── Input records ──
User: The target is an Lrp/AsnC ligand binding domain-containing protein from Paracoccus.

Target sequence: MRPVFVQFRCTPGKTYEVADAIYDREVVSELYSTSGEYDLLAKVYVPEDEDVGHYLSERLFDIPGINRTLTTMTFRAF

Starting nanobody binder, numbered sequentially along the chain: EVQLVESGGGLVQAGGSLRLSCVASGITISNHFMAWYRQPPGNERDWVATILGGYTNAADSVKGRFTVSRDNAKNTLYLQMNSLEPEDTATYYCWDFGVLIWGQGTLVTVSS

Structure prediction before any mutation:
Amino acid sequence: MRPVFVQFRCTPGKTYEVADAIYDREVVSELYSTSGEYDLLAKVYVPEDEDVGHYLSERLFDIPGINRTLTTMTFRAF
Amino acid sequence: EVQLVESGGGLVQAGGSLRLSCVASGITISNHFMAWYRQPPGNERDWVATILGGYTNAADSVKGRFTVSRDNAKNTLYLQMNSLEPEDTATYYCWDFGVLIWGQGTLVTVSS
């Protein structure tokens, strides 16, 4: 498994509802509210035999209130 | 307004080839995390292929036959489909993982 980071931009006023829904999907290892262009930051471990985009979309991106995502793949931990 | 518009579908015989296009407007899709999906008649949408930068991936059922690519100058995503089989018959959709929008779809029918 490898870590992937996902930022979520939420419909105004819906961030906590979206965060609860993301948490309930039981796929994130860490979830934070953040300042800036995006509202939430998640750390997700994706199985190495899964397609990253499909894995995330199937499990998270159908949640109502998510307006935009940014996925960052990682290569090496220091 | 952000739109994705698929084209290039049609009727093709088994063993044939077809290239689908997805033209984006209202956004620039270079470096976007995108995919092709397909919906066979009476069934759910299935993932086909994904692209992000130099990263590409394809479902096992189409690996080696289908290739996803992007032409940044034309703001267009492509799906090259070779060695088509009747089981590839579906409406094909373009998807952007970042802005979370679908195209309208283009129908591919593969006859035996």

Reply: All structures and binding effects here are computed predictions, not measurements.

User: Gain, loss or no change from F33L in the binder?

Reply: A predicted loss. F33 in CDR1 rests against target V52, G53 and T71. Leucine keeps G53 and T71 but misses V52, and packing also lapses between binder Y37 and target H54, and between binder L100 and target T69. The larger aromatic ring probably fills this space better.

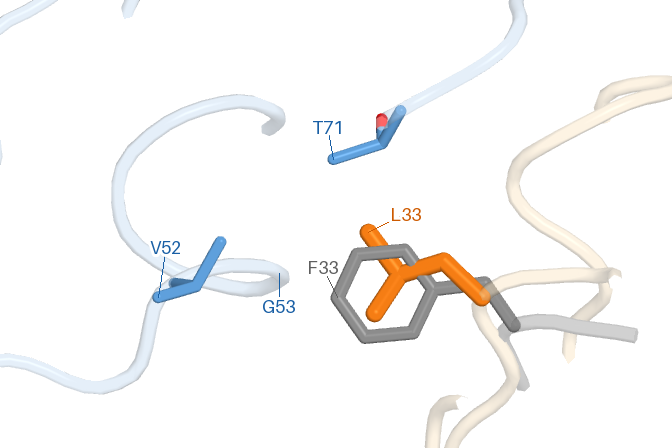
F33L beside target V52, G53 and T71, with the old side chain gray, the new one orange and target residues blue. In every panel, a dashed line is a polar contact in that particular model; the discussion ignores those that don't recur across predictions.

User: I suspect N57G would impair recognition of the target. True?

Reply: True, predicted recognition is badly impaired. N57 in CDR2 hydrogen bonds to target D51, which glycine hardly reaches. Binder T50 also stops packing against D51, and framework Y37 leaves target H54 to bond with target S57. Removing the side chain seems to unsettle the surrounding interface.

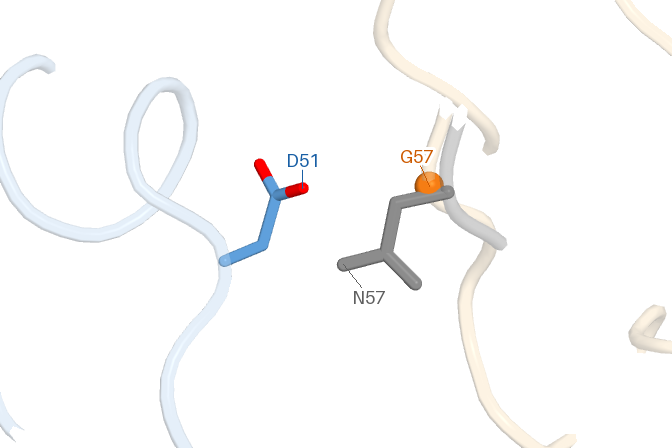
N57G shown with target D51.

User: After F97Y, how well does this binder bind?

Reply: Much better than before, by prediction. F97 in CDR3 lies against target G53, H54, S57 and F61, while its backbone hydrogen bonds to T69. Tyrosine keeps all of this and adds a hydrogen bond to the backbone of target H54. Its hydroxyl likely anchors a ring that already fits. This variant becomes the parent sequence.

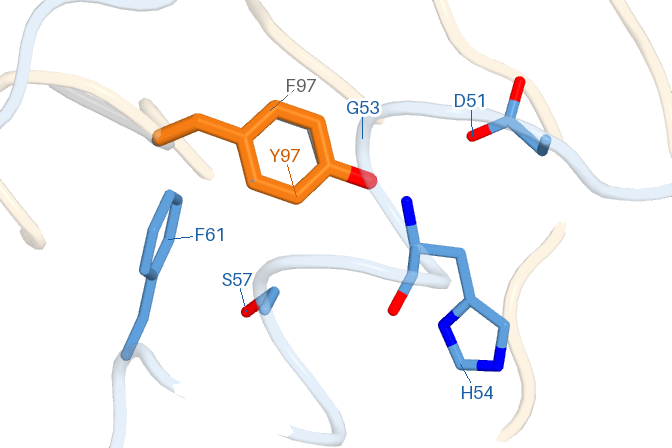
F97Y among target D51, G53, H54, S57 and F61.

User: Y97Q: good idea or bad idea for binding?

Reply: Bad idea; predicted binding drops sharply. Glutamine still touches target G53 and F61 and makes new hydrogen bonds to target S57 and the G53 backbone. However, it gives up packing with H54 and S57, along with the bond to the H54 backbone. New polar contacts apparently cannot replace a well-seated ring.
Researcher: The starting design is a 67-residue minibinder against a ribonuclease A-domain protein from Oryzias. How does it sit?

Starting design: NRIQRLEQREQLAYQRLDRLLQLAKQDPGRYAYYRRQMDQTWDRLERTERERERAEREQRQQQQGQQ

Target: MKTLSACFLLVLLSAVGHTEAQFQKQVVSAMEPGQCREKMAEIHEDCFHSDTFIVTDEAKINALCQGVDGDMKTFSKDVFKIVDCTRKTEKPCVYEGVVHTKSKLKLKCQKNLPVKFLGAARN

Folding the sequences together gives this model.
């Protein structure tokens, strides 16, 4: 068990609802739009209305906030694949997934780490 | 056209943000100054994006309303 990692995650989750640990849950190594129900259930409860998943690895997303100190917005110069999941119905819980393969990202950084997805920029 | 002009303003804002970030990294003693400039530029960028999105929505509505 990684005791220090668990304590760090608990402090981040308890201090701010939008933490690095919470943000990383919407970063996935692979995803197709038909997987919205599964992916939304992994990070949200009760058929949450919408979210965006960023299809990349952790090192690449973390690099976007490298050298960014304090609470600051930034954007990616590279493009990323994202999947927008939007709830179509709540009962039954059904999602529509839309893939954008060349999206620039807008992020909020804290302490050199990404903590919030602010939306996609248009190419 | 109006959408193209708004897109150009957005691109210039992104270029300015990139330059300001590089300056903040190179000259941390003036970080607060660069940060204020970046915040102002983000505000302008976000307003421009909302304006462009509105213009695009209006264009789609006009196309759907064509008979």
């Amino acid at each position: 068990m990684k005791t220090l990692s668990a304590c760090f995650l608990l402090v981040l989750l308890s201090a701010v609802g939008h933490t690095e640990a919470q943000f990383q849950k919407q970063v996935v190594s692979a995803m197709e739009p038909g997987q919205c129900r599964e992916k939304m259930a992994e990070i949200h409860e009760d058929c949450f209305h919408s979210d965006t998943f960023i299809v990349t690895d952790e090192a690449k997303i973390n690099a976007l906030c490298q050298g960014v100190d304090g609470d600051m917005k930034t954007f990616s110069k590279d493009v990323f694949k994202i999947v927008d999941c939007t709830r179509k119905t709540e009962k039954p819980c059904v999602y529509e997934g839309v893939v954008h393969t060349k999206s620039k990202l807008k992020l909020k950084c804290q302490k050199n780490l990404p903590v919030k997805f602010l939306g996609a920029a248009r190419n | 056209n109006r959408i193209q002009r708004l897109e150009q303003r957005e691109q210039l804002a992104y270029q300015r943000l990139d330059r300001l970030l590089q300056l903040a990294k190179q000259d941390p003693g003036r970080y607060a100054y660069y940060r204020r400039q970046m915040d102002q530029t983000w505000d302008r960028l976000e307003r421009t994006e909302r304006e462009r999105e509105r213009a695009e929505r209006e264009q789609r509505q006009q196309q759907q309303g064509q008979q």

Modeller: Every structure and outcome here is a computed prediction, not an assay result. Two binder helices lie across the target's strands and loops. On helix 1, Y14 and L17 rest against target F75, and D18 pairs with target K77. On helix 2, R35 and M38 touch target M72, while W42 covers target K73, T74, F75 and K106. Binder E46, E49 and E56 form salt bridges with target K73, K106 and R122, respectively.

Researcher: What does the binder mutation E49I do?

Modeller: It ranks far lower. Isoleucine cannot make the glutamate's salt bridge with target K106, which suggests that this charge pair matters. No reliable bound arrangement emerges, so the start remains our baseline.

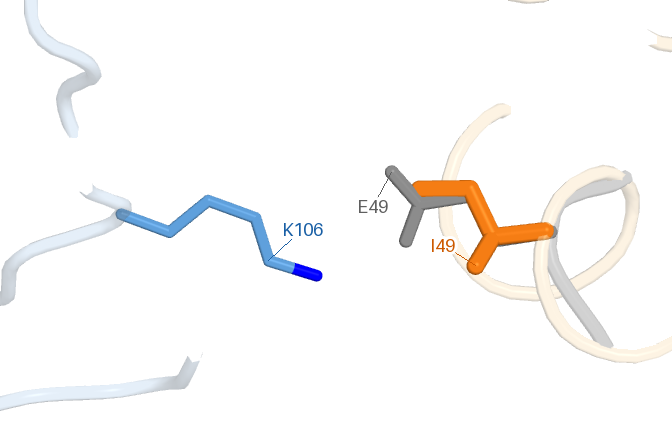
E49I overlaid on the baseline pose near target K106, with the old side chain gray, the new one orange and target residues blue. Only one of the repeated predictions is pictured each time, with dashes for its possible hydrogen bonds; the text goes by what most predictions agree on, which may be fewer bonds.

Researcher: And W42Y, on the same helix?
───
§ **Problem details**: In the records above, find every line containing the word "design" and show it.

§ **Solution**:
Researcher: The starting design is a 67-residue minibinder against a ribonuclease A-domain protein from Oryzias. How does it sit?
Starting design: NRIQRLEQREQLAYQRLDRLLQLAKQDPGRYAYYRRQMDQTWDRLERTERERERAEREQRQQQQGQQ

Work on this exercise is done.